## The data

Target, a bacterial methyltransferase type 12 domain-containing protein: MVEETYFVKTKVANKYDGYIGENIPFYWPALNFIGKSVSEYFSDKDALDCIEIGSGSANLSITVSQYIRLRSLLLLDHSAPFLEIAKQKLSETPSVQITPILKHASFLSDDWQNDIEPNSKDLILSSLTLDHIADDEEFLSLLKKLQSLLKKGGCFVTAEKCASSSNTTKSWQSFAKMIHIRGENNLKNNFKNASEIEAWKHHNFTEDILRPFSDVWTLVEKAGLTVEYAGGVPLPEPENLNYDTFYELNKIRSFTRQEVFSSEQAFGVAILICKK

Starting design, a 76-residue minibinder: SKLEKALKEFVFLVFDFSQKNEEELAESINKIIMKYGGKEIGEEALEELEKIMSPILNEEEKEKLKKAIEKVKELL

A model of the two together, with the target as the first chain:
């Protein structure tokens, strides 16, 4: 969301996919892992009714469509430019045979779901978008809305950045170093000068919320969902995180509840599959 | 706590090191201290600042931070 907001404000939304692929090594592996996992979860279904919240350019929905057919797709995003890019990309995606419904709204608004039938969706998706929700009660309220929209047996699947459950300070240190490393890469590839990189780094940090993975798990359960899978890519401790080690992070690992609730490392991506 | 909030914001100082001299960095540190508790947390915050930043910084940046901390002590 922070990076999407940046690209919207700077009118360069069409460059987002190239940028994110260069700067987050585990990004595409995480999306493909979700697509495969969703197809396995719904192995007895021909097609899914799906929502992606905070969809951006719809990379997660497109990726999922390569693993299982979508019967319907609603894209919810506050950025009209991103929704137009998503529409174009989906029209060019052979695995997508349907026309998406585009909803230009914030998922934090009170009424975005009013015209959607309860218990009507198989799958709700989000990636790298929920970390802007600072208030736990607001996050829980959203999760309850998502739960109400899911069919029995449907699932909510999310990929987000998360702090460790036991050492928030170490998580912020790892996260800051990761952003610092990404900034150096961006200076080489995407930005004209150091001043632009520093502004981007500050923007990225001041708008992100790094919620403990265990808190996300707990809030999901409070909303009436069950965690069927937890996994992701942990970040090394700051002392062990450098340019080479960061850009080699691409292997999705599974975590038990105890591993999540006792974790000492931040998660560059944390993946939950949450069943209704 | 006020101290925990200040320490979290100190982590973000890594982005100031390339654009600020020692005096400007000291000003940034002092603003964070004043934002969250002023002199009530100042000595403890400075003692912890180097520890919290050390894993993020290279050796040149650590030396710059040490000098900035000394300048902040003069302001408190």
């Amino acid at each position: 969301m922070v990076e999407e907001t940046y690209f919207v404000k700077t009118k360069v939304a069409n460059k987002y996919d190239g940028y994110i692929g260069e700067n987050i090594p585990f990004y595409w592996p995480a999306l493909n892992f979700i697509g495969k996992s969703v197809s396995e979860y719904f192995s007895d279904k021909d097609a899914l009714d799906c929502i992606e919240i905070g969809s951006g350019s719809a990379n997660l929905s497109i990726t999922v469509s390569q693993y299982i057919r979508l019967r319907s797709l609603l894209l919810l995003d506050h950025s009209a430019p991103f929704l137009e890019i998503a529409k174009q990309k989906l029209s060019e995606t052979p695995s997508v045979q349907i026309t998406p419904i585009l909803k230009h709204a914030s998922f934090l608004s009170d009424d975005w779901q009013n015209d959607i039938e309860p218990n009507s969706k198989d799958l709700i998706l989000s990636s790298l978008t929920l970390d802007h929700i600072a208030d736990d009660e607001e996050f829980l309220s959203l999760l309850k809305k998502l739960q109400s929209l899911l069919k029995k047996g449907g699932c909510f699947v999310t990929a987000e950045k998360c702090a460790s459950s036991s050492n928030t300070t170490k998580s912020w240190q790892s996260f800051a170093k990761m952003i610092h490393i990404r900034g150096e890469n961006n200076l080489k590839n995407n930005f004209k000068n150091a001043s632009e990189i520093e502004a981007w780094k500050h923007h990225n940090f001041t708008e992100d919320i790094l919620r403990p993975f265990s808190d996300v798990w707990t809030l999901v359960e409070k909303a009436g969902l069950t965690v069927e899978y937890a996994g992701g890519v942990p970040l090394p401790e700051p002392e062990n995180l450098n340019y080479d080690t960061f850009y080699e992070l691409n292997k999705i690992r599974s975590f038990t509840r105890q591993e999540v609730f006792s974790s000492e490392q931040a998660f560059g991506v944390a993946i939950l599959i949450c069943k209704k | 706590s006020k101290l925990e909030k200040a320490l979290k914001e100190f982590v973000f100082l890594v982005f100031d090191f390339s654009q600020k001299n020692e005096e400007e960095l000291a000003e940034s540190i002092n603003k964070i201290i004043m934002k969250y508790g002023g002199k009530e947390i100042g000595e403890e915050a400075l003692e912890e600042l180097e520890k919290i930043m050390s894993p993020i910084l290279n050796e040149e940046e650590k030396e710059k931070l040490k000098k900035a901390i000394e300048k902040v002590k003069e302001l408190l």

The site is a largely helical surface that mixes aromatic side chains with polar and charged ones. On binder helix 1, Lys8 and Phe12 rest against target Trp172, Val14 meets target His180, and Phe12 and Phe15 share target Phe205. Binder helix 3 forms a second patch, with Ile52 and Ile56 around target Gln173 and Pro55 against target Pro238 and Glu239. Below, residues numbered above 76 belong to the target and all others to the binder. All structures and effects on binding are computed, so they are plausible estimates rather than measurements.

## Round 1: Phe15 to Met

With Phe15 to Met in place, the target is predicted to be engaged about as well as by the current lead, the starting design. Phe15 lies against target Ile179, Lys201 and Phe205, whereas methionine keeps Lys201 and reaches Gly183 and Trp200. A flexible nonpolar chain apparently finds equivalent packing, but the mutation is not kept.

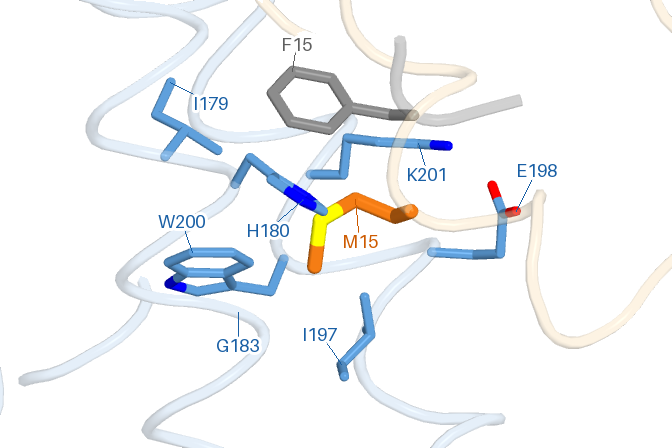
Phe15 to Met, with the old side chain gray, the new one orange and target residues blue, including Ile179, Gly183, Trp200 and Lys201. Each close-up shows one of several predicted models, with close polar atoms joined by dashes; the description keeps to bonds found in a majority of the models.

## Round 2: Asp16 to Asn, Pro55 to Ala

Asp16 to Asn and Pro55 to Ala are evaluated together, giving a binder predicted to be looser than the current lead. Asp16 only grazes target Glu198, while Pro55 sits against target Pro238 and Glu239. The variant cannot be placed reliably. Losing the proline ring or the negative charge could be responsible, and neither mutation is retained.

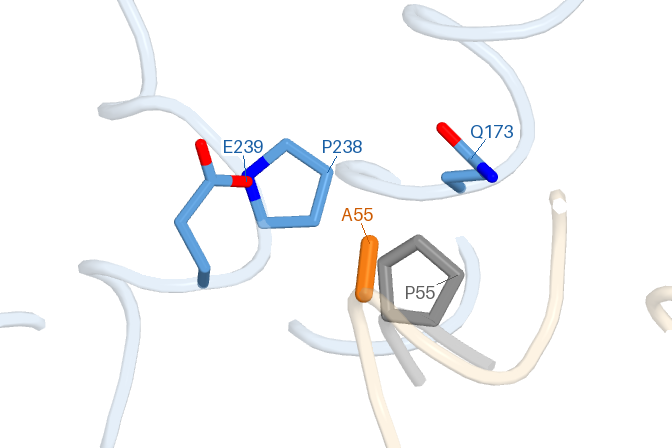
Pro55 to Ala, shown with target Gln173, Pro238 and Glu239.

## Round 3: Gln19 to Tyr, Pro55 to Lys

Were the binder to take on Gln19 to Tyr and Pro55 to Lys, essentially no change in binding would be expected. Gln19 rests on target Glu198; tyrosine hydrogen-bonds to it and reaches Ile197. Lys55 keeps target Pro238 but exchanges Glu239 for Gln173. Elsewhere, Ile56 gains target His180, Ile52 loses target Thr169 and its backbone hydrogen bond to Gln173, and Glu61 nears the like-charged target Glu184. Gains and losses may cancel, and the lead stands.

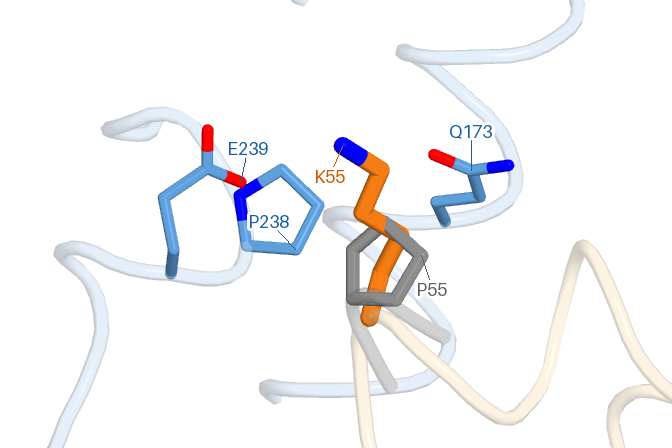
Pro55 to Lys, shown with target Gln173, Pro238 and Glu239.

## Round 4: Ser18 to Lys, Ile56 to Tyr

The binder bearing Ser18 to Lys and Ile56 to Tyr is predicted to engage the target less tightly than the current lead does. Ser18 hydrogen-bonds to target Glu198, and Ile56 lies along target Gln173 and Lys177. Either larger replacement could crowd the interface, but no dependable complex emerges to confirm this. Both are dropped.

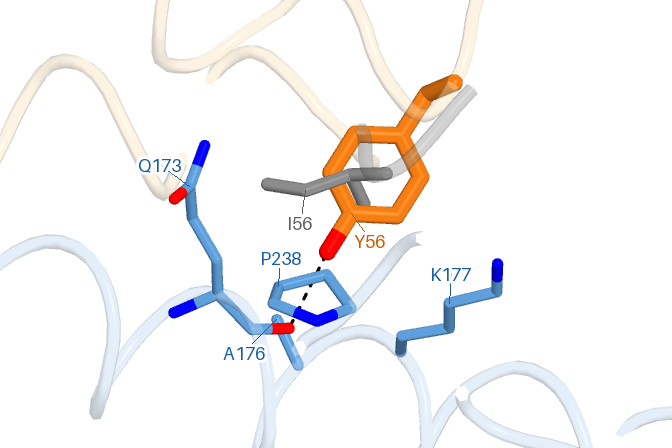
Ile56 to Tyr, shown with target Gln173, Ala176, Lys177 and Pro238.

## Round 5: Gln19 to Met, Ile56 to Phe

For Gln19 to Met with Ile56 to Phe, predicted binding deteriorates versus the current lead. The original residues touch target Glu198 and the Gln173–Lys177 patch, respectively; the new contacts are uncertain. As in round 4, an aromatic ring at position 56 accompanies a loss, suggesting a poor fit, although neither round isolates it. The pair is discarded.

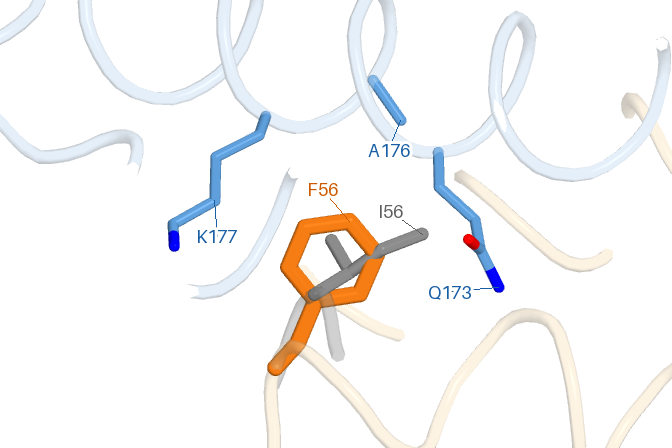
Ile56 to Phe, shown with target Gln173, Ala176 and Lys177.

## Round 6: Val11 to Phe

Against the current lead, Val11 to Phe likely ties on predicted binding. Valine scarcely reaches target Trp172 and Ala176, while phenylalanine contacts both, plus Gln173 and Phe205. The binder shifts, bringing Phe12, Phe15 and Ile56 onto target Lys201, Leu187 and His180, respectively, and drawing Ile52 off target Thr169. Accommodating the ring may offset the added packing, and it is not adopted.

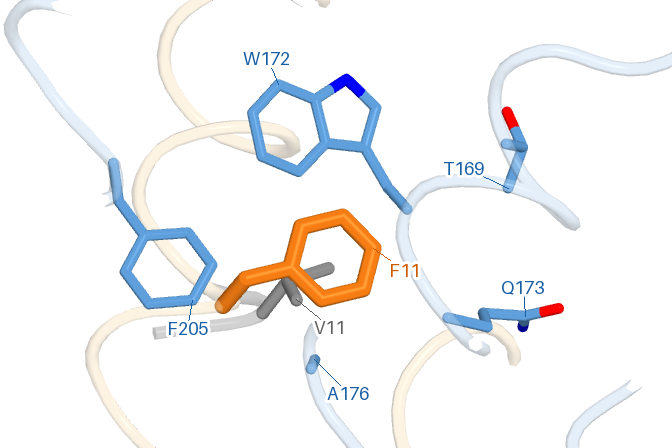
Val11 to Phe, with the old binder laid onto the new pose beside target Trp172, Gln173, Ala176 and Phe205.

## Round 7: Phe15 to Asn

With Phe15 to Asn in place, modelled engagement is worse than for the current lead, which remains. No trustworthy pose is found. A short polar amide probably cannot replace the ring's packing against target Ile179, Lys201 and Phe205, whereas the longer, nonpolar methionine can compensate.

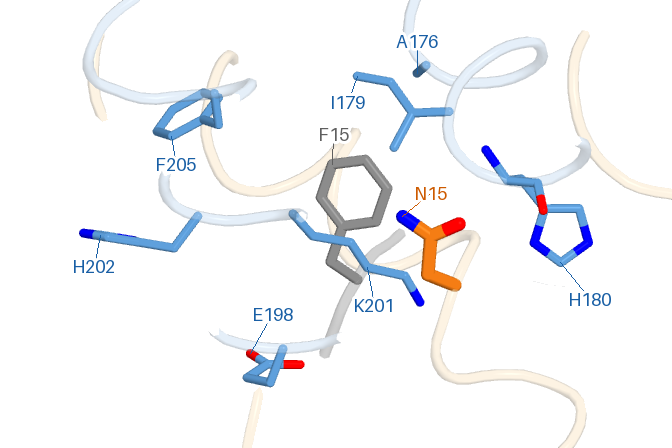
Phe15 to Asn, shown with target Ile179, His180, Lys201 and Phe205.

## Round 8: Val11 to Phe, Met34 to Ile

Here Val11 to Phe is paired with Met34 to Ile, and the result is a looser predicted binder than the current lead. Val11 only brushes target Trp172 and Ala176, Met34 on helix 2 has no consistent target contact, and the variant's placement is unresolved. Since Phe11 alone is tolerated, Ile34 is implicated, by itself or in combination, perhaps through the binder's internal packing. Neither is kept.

## What you will do
Every line above in the stretch from the one with "Pro55 to Ala, shown" through the one with "## Round 6: Val11 to Phe" is to be transcribed exactly, ends included. No picture is copied.

## Response area
Pro55 to Ala, shown with target Gln173, Pro238 and Glu239.

## Round 3: Gln19 to Tyr, Pro55 to Lys

Were the binder to take on Gln19 to Tyr and Pro55 to Lys, essentially no change in binding would be expected. Gln19 rests on target Glu198; tyrosine hydrogen-bonds to it and reaches Ile197. Lys55 keeps target Pro238 but exchanges Glu239 for Gln173. Elsewhere, Ile56 gains target His180, Ile52 loses target Thr169 and its backbone hydrogen bond to Gln173, and Glu61 nears the like-charged target Glu184. Gains and losses may cancel, and the lead stands.

Pro55 to Lys, shown with target Gln173, Pro238 and Glu239.

## Round 4: Ser18 to Lys, Ile56 to Tyr

The binder bearing Ser18 to Lys and Ile56 to Tyr is predicted to engage the target less tightly than the current lead does. Ser18 hydrogen-bonds to target Glu198, and Ile56 lies along target Gln173 and Lys177. Either larger replacement could crowd the interface, but no dependable complex emerges to confirm this. Both are dropped.

Ile56 to Tyr, shown with target Gln173, Ala176, Lys177 and Pro238.

## Round 5: Gln19 to Met, Ile56 to Phe

For Gln19 to Met with Ile56 to Phe, predicted binding deteriorates versus the current lead. The original residues touch target Glu198 and the Gln173–Lys177 patch, respectively; the new contacts are uncertain. As in round 4, an aromatic ring at position 56 accompanies a loss, suggesting a poor fit, although neither round isolates it. The pair is discarded.

Ile56 to Phe, shown with target Gln173, Ala176 and Lys177.

## Round 6: Val11 to Phe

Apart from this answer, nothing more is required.